Arun Balajiee

PhD Student, Intelligent Systems Program, University of Pittsburgh

Auditing for Bias in Resume Search Engines

02 Nov 2020 - Arun Balajiee

Talk Speaker: Christo Wilson

Talk Date: 11/02/2020

In this talk Dr. Wilson talked about understanding the intrinsic bias of different resume search engines on job portals that recruiters use to find potential candidates for vacant positions. To understand this better, Dr. Wilson et al. shortlist 3 popular search engines and understand the behaviour of the search engines over large number of query search results ( > 500 k) through data collection and case control studies. Their work is presented in a CHI’ 18 paper. They define two types of fairness measurements – individual fairness ( equal opportunity for all people with similar qualifications) and group fairness ( disparate impact on a community of people with similar qualifications). Further, they specifically investigate the effects of gender based discriminations. They also try to understand if the search engines parse the information from the resume that is not explicitly asked as a question when candidate fill their job experience and qualifications profiles and use this inherent information to cause bias towards ranking of certain candidates higher than the others.

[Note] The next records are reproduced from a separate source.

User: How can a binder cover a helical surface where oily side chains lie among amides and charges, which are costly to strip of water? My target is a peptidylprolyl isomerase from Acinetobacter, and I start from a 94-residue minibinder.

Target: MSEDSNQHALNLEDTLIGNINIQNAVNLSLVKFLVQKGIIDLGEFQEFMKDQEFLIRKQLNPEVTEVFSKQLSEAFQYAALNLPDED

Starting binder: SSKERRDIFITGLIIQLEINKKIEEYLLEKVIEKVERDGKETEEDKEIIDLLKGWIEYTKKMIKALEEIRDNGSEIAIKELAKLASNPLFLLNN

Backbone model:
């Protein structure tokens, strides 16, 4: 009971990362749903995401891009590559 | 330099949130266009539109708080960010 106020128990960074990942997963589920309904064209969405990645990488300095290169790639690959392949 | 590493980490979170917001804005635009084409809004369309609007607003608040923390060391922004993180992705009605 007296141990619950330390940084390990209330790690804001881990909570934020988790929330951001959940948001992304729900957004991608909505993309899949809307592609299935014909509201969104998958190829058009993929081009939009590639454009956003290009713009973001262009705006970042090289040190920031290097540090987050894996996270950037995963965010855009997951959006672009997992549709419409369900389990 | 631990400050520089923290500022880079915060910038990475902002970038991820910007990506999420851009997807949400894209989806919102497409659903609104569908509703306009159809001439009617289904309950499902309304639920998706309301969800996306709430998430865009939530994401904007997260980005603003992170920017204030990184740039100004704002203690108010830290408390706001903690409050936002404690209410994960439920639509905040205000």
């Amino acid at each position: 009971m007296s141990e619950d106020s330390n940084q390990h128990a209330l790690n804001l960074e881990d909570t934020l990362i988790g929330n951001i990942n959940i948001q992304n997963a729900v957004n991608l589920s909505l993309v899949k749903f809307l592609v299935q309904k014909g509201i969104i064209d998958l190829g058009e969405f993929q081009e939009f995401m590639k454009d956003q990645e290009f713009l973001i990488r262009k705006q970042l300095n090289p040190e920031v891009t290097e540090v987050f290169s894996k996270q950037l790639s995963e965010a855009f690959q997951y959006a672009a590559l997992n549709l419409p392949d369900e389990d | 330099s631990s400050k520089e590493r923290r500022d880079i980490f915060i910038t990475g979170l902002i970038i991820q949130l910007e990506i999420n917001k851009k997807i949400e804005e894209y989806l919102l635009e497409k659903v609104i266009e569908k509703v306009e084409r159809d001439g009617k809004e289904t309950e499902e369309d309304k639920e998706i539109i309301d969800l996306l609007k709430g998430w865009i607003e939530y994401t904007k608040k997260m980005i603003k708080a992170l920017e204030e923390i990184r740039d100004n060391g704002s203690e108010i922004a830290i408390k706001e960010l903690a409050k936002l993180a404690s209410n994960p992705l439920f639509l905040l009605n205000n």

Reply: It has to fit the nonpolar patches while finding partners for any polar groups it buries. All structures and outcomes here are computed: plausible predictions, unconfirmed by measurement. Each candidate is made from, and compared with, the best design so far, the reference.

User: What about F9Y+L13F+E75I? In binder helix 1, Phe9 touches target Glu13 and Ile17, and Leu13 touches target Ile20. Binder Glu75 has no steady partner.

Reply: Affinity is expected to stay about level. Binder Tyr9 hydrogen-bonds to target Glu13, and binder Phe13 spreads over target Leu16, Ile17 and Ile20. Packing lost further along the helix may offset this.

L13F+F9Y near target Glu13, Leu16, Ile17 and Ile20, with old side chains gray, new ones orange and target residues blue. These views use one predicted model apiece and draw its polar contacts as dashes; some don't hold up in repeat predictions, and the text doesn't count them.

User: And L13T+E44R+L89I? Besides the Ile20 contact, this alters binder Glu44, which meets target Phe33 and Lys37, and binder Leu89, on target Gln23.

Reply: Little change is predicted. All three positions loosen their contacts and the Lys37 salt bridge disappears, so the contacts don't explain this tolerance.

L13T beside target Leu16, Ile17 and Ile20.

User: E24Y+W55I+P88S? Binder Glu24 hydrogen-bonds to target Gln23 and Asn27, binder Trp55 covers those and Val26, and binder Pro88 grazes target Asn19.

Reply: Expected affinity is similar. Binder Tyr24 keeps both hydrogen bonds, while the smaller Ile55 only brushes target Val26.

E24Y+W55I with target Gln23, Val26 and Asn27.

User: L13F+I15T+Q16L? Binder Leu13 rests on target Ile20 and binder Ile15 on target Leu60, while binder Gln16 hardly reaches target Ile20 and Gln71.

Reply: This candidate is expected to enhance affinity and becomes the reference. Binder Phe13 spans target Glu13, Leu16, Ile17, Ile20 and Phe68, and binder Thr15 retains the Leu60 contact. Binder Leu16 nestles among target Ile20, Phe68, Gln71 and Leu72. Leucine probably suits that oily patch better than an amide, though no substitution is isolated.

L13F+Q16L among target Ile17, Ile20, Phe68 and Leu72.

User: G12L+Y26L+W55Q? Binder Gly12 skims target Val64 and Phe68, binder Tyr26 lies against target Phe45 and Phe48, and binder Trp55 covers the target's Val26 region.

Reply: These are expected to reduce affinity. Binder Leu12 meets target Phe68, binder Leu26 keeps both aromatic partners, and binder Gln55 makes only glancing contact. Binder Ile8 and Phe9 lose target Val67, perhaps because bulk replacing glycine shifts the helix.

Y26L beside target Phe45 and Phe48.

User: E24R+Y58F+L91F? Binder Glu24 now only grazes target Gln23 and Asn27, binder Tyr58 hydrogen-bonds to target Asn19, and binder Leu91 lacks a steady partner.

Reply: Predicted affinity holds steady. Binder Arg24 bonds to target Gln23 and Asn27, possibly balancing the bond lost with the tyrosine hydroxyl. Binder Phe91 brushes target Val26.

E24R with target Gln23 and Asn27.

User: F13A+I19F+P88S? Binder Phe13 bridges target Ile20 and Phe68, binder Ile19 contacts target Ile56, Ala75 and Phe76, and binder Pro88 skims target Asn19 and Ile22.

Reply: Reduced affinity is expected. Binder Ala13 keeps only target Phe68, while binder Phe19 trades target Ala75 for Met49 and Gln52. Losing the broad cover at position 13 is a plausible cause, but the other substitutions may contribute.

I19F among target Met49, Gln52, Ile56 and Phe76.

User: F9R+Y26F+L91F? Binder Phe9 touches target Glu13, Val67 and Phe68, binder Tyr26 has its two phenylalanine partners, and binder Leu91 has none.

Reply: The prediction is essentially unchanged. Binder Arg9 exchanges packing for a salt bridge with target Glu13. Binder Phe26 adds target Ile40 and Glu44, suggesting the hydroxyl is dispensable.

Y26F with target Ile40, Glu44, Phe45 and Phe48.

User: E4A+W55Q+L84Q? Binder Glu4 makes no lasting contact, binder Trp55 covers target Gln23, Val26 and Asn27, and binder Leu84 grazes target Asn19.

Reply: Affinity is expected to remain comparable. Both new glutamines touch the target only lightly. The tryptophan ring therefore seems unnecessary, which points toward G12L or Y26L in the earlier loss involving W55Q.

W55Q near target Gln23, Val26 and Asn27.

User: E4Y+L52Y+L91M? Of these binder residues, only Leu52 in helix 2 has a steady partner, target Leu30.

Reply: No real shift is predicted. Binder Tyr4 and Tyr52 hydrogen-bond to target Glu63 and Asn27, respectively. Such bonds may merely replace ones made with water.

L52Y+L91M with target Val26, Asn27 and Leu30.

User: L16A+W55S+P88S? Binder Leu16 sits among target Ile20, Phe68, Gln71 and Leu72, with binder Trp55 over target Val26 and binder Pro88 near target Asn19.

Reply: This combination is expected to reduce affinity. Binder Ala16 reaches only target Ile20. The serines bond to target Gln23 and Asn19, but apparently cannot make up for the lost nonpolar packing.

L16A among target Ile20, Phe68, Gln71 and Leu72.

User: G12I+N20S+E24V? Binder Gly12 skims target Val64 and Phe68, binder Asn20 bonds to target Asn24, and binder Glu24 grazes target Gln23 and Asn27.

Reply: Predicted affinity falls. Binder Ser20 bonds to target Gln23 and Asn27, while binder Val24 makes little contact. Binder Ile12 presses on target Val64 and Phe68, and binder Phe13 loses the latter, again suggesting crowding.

They used a mixed random effects model to identify if there was individual fairness in the search results of the resume engines and found results that men were potentially ranked a few ranks higher (but not significantly higher) than women. Further, they run a Mann-Whitney U test with false positive rate correction methods to find that consistently men were ranked higher than women in the search results. This could mean an impact if the recruiter were to only see the first page of the search results, and women being ranked lower could be listed on a different page in search result that appears later. Finally, they didn’t significant levels of information extraction and bias based on those factors such as job qualifications, university where the candidate got their degree, etc. while ranking the search results.

In all, it was a great talk and I inferred that there was still a lot of possiblity for the resume search engines to improve their search algorithms and mitigate bias. However, there are the questions for discussions on how much information shared by the candidates should be used by the search engines that need to be considered. More importantly, it is important to know if these corporate companies running the resume search engines would be willing to share more information regarding the internal workings of their algorithms. It is a tight balance between fairness, privacy and equal opportunity for all people looking to prosper.